Iran kemudian mengeluarkan usulan gencatan senjata sendiri yang mereka pandang lebih adil, Rabu (25/3/2026).
Sebelumnya dua pejabat dari Pakistan menjelaskan proposal AS yang membahas mengenai pencabutan sanksi, permintaan agar Iran mengurangi program nuklir mereka, membatasi rudal, dan membuka kembali Selat Hormuz.
Proposal tersebut ditolak oleh Iran dan memilih mengeluarkan rencananya sendiri melalui televisi pemerintah.

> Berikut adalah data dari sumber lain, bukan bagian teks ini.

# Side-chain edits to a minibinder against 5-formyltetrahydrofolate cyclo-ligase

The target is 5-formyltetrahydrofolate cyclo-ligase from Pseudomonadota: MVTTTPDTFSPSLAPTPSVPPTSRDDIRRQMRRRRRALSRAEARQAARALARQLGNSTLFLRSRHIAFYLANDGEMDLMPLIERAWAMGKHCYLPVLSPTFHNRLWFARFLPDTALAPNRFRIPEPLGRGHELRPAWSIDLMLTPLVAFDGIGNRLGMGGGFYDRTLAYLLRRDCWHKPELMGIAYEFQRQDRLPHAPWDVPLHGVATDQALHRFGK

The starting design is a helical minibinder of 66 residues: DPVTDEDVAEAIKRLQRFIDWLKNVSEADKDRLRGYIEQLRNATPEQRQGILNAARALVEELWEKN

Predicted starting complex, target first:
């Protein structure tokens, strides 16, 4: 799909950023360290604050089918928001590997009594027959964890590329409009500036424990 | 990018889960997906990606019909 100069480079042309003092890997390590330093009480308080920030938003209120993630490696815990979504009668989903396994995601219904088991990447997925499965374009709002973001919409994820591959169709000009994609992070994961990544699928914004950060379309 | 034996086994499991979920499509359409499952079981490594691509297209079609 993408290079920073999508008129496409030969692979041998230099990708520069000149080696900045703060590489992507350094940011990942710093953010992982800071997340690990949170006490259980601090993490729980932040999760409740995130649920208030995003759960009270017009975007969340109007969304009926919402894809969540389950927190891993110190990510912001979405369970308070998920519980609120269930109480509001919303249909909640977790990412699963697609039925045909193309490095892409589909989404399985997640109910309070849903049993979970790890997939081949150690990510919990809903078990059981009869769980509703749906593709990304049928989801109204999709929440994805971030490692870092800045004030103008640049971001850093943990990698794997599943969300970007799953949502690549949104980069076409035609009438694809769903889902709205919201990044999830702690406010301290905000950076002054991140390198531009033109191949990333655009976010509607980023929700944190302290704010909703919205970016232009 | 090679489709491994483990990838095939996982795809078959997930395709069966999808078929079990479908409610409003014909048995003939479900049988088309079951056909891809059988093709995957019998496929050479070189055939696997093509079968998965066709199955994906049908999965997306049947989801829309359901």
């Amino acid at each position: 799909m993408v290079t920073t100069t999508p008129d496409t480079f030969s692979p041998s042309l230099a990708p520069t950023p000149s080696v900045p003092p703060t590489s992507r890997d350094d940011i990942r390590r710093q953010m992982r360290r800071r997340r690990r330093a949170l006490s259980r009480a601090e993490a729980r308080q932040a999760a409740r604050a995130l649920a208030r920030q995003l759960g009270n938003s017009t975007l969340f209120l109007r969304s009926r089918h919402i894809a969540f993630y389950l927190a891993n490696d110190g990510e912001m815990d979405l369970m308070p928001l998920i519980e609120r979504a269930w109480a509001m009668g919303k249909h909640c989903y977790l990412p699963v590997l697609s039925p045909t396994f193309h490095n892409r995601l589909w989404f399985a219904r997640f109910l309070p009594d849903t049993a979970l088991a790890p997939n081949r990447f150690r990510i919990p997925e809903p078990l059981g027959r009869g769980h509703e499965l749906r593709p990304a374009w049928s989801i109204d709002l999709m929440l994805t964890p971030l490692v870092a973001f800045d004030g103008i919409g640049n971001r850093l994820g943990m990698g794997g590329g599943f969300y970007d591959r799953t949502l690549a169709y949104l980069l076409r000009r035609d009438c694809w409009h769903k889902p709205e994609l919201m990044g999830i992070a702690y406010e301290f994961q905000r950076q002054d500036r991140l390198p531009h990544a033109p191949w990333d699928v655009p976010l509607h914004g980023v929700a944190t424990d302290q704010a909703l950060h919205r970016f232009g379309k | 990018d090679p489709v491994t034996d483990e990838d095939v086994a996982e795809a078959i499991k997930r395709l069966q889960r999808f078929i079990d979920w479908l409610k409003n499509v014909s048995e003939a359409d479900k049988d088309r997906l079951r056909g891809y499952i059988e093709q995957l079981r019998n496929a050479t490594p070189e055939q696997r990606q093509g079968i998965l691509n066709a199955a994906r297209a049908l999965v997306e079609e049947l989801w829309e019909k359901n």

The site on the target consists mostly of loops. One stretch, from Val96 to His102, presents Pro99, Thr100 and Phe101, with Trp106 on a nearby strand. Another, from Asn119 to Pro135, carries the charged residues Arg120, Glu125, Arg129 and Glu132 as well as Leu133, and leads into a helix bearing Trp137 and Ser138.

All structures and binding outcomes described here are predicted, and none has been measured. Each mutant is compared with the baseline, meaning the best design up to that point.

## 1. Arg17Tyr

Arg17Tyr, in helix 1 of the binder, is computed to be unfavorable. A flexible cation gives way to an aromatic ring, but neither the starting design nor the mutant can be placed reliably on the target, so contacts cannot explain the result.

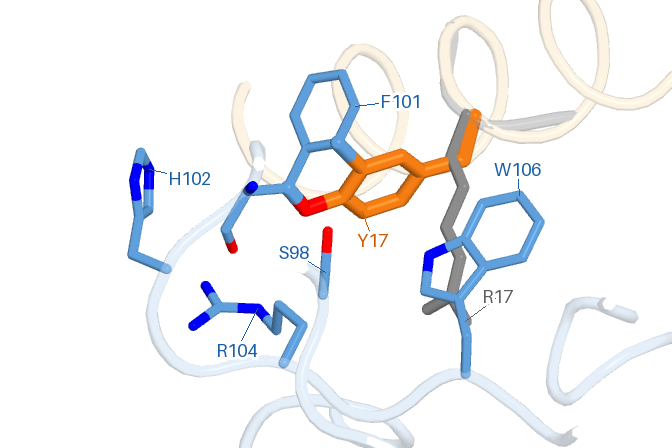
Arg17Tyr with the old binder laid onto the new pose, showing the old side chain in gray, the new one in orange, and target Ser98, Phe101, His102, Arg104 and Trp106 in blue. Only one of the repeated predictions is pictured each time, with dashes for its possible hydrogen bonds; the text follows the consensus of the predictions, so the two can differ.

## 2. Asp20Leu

Iran meminta AS dan Israel menghentikan pembunuhan terhadap para pejabatnya, ganti rugi atas perang, pengakhiran permusuhan, dan kedaulatan Iran atas Selat Hormuz.
Menteri Luar Negeri Iran, Abbas Araghchi memastikan sejauh ini belum ada negosiasi yang terjadi antara Iran dengan pihak AS maupun Israel.
Abbas Araghchi juga menekankan Iran tidak berencana untuk melakukan negosiasi apa pun dengan pihak musuh, dan memilih untuk mengeluarkan usulan gencatan senjata sendiri.